5). DON’T: Let them know the extent of your alcoholism.
You may be proud of your increasing tolerance, maybe even feeling like a bit of a bad ass. But while you’ve reached a weird, new point in your life where you can openly drink in front of your parents, and with them, that does not mean it is ok to get blacked. It’s a major party foul to puke in front of the ‘rents, especially when you’re out to lunch.
4.) DO: Spend time with them.
Your parents took time out of their schedules just to be with you, because while yeah, you’re that cool, they also really love you. Don’t blow them off or get so drunk after saying goodnight that you’re too hung over to do anything the next day, even though your dad definitely did the heavy lifting on those last two Water Long Islands.
3.) DON’T: Let them know how much you skip class.

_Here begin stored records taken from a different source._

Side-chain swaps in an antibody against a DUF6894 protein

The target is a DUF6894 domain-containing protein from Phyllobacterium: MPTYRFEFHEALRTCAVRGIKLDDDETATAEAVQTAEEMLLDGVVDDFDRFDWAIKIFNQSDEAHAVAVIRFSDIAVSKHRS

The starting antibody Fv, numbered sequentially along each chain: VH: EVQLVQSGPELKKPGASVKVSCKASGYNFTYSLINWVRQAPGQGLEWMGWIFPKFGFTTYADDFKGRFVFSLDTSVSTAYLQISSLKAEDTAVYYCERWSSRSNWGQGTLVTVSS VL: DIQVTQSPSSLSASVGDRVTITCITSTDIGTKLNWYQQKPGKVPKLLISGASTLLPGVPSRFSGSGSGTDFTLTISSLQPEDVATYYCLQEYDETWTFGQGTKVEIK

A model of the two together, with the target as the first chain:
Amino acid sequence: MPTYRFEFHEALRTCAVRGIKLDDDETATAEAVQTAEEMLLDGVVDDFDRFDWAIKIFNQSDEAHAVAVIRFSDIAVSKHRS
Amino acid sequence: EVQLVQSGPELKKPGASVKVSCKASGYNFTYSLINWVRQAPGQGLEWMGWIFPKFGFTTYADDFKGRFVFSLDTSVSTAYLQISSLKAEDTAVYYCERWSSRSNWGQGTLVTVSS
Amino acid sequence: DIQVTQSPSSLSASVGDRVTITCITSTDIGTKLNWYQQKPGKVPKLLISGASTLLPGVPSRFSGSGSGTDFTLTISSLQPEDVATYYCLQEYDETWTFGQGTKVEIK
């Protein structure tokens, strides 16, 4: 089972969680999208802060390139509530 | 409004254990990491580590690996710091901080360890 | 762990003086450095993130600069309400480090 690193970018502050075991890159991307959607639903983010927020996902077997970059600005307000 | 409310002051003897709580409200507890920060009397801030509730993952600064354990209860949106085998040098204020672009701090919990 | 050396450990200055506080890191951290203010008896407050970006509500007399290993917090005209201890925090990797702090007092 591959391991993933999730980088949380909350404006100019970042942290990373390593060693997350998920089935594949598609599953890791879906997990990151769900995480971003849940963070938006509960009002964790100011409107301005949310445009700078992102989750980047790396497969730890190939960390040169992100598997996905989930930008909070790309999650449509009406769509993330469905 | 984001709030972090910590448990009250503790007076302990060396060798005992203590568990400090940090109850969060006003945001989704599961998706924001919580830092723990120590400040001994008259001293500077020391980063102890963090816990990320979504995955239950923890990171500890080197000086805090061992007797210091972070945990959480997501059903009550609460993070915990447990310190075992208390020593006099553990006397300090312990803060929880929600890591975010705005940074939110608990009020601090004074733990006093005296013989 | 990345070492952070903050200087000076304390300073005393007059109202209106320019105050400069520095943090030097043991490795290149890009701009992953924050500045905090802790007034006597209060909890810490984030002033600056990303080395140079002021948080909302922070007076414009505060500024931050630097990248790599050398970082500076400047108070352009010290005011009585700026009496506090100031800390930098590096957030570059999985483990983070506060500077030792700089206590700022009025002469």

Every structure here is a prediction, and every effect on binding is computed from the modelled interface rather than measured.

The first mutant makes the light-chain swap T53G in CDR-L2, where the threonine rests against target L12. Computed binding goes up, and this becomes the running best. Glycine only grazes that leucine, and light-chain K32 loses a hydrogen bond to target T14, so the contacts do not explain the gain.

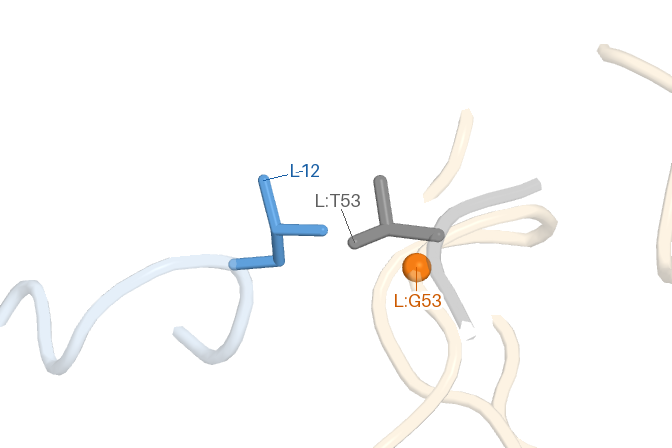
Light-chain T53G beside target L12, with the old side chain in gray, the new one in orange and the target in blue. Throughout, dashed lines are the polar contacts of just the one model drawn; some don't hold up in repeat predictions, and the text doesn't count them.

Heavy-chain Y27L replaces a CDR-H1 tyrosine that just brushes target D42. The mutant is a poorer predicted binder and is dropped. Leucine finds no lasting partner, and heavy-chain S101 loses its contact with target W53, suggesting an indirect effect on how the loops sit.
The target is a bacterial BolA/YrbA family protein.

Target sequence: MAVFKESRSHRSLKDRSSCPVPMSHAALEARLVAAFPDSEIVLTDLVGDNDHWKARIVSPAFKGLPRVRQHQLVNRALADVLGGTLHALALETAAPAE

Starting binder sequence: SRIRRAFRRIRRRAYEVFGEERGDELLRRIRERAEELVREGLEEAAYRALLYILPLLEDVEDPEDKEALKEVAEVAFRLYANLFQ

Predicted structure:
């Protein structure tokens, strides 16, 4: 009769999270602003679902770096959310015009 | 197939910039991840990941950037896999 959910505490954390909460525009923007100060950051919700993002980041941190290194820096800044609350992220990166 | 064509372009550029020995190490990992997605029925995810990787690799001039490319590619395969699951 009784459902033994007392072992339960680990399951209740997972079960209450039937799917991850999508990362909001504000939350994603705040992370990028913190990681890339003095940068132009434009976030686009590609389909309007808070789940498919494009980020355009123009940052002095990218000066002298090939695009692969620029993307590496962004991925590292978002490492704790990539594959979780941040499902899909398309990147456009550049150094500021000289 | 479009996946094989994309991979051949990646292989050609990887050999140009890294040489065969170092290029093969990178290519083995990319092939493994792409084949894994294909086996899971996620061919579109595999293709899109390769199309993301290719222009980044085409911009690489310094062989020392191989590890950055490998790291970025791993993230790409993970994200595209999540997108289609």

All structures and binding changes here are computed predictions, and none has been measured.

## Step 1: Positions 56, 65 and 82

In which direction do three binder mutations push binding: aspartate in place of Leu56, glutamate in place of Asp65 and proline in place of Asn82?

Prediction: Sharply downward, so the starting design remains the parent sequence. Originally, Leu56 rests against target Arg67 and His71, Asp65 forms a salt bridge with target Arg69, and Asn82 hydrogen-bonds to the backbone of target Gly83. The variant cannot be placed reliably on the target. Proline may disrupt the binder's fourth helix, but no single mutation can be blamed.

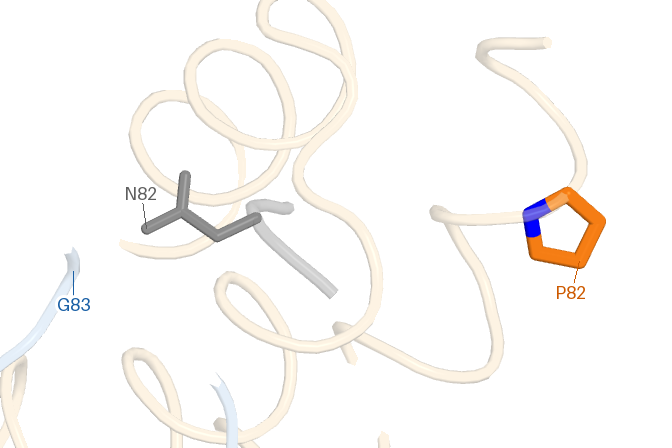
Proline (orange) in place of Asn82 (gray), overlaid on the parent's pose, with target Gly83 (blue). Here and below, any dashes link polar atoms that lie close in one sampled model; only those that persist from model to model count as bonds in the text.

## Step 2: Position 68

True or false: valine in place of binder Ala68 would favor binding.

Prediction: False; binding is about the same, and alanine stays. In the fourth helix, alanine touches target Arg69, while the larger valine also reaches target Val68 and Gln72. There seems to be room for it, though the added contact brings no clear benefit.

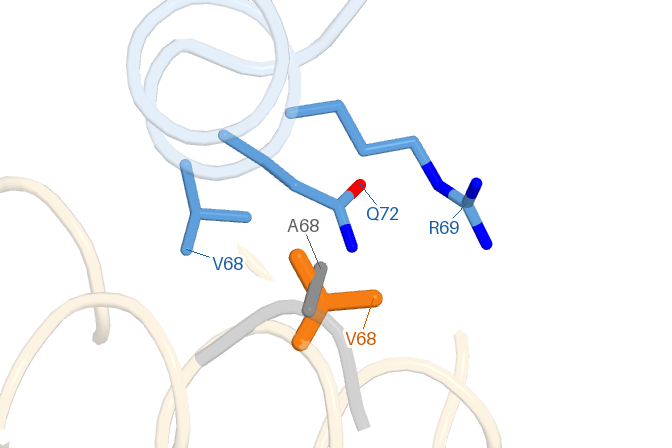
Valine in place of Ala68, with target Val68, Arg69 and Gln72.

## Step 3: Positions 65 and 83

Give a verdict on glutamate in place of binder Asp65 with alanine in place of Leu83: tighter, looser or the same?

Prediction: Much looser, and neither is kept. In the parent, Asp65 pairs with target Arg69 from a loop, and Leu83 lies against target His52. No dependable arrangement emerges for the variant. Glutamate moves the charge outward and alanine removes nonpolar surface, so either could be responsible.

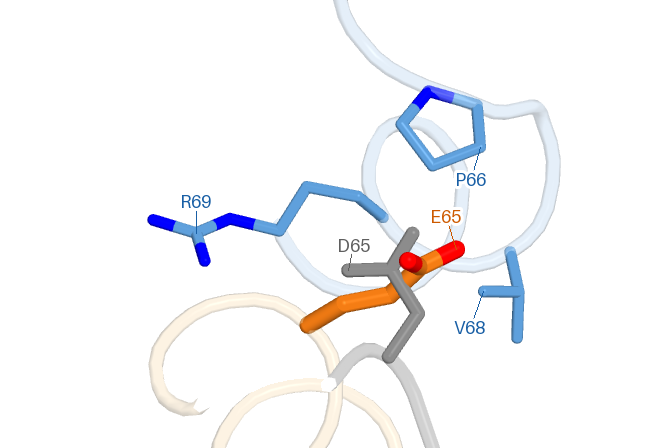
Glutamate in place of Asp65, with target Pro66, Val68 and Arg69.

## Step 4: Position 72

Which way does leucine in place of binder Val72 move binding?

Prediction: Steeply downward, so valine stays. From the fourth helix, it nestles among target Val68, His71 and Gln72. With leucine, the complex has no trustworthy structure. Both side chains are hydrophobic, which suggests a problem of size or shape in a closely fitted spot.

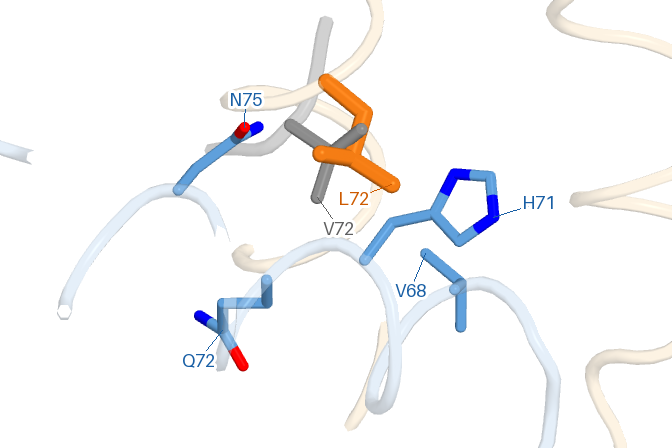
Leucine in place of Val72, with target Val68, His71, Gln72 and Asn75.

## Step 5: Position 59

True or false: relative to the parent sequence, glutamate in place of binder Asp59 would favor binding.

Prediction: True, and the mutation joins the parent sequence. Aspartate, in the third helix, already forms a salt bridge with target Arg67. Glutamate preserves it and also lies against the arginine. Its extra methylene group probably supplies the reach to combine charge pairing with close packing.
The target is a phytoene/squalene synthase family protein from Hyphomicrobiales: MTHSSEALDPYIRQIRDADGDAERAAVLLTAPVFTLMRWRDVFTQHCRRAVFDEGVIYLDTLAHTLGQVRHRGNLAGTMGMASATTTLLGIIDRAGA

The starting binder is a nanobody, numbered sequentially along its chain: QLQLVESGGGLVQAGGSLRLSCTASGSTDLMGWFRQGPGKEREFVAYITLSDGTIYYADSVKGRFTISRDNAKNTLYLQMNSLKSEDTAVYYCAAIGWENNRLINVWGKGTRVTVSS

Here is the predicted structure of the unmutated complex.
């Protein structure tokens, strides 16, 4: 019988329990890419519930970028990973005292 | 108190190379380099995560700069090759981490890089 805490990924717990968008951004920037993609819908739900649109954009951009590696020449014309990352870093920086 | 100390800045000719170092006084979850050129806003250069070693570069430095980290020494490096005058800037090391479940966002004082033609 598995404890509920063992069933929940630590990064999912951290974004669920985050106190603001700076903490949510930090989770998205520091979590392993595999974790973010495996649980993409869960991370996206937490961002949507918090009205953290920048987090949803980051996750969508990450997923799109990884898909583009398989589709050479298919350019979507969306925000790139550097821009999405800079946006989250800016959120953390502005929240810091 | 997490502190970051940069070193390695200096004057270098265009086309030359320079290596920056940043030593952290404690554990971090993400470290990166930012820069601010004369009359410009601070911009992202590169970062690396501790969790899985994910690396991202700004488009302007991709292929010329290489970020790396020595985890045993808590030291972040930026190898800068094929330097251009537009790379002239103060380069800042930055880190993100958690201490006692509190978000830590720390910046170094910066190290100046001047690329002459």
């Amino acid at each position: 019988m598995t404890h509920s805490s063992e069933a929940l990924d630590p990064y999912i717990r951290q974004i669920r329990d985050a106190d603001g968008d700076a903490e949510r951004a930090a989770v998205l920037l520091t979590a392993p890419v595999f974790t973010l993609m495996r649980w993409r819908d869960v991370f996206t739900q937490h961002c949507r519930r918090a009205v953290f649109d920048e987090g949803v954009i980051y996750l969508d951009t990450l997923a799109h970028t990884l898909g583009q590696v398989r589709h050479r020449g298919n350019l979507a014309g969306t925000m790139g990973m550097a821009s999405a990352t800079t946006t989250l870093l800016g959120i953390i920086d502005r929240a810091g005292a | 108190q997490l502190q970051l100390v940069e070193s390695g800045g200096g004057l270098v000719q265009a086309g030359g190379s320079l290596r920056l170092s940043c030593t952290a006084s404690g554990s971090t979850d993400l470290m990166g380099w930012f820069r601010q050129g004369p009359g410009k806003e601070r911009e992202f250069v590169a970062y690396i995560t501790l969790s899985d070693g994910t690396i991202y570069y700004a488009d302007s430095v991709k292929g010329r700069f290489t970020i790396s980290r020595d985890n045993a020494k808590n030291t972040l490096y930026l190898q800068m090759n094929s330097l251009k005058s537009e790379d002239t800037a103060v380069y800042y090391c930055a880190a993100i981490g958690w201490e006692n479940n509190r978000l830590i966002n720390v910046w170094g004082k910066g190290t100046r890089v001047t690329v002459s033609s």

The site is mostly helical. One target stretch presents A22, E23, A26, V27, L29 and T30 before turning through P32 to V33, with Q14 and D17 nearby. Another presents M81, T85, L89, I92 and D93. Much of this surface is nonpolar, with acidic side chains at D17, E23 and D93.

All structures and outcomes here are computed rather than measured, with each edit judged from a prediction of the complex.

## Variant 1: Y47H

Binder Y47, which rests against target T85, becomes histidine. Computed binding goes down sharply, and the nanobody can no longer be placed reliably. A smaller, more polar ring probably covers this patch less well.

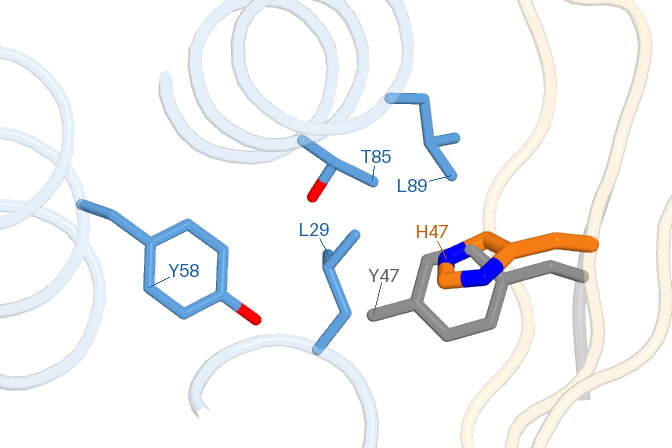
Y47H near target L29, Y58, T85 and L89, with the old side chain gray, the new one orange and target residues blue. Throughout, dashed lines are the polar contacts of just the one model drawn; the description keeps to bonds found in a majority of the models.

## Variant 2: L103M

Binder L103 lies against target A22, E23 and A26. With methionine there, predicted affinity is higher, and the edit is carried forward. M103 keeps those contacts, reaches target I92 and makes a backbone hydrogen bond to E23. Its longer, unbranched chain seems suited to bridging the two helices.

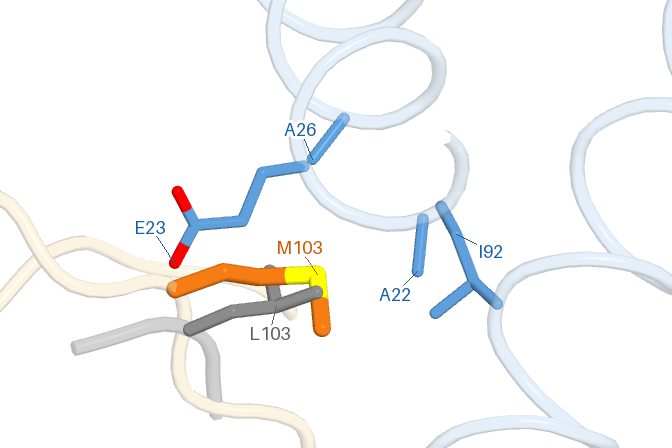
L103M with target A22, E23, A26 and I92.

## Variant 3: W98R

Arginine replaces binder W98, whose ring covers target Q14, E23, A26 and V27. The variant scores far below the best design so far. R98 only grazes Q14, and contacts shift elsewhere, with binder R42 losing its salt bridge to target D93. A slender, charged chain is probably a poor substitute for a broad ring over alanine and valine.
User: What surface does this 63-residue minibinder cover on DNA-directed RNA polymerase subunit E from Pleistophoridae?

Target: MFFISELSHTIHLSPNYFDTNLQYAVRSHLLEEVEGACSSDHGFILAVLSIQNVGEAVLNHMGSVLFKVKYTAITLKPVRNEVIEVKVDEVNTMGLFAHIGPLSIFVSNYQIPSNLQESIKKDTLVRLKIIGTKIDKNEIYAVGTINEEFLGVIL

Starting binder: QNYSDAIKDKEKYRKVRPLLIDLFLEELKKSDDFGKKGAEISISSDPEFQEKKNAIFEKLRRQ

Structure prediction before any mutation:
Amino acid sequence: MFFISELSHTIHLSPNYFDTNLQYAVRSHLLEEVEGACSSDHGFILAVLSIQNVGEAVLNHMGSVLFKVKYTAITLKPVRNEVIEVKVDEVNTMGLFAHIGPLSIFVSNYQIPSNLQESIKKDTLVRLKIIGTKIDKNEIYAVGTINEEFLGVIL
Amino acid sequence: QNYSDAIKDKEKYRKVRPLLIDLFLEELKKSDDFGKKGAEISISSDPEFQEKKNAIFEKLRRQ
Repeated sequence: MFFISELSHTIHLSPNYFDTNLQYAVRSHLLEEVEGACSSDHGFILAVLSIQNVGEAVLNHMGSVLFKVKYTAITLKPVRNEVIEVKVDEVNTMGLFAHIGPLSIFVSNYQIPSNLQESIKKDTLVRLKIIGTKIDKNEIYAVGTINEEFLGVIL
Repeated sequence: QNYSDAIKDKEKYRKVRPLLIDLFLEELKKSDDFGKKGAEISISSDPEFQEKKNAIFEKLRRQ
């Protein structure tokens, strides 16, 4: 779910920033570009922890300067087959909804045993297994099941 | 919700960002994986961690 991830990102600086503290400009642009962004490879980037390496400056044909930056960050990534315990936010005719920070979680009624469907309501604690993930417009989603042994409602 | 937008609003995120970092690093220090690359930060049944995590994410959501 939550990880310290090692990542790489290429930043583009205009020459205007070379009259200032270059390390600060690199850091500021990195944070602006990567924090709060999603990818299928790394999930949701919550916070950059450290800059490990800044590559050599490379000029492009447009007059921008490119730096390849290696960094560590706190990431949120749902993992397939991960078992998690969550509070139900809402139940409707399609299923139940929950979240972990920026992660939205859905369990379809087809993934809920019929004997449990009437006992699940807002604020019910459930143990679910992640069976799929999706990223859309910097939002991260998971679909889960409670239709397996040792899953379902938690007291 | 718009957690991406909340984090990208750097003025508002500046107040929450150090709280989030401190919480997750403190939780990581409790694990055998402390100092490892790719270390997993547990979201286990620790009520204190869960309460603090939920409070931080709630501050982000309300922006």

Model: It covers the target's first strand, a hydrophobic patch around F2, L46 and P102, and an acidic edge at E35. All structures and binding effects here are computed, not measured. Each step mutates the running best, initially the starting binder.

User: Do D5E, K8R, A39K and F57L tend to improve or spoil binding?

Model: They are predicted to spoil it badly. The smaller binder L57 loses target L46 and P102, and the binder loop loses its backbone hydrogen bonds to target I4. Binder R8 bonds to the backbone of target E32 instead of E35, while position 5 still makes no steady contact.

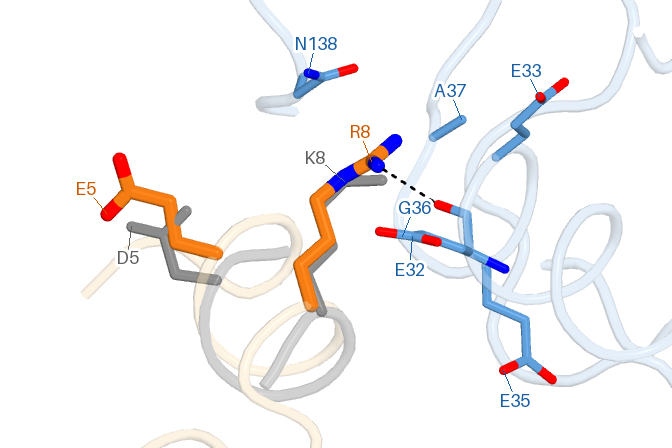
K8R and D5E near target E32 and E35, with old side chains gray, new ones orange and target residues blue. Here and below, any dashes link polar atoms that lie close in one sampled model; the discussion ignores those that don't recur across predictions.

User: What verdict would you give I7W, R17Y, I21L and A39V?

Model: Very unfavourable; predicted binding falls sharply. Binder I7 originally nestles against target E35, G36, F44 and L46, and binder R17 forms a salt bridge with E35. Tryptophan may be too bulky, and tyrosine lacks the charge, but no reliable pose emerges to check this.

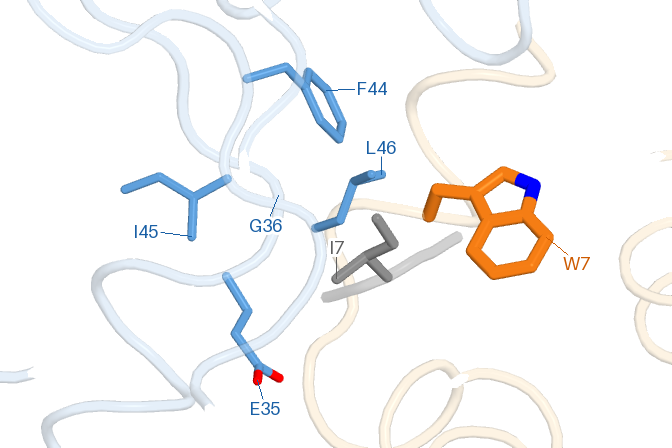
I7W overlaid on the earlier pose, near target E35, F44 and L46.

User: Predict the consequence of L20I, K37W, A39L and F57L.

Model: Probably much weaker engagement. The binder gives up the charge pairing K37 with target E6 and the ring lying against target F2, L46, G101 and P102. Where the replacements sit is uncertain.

You parents aren’t dishing out cash money on tuition for you to lie in bed and binge watch Netflix. So when you’re showing them around campus, try not to off-handedly say “Ehh yeah I’ve actually never been my class in that building… I mean you guys know how addicting New Girl is amiright?”
2.) DO: Introduce them to your friends.
Your parents have probably never met your college friends. It’s always a good idea for them to get to know each other and bond over a drink or two. That way, if a night ever goes wrong or the excise arrest you on Little 5, your parents have people in Bloomington they can call to help bail you out.
1.) DON’T: Forget to thank them.
For coming this weekend, the opportunity to be at this amazing school, and all the booze they’re going to leave you with. Somewhere between all the questions, photo shoots and suffocating hugs you might have found yourself having a good time! Let them know and send them off with tears in their eyes. Bittersweet, proud, loving tears. Good job.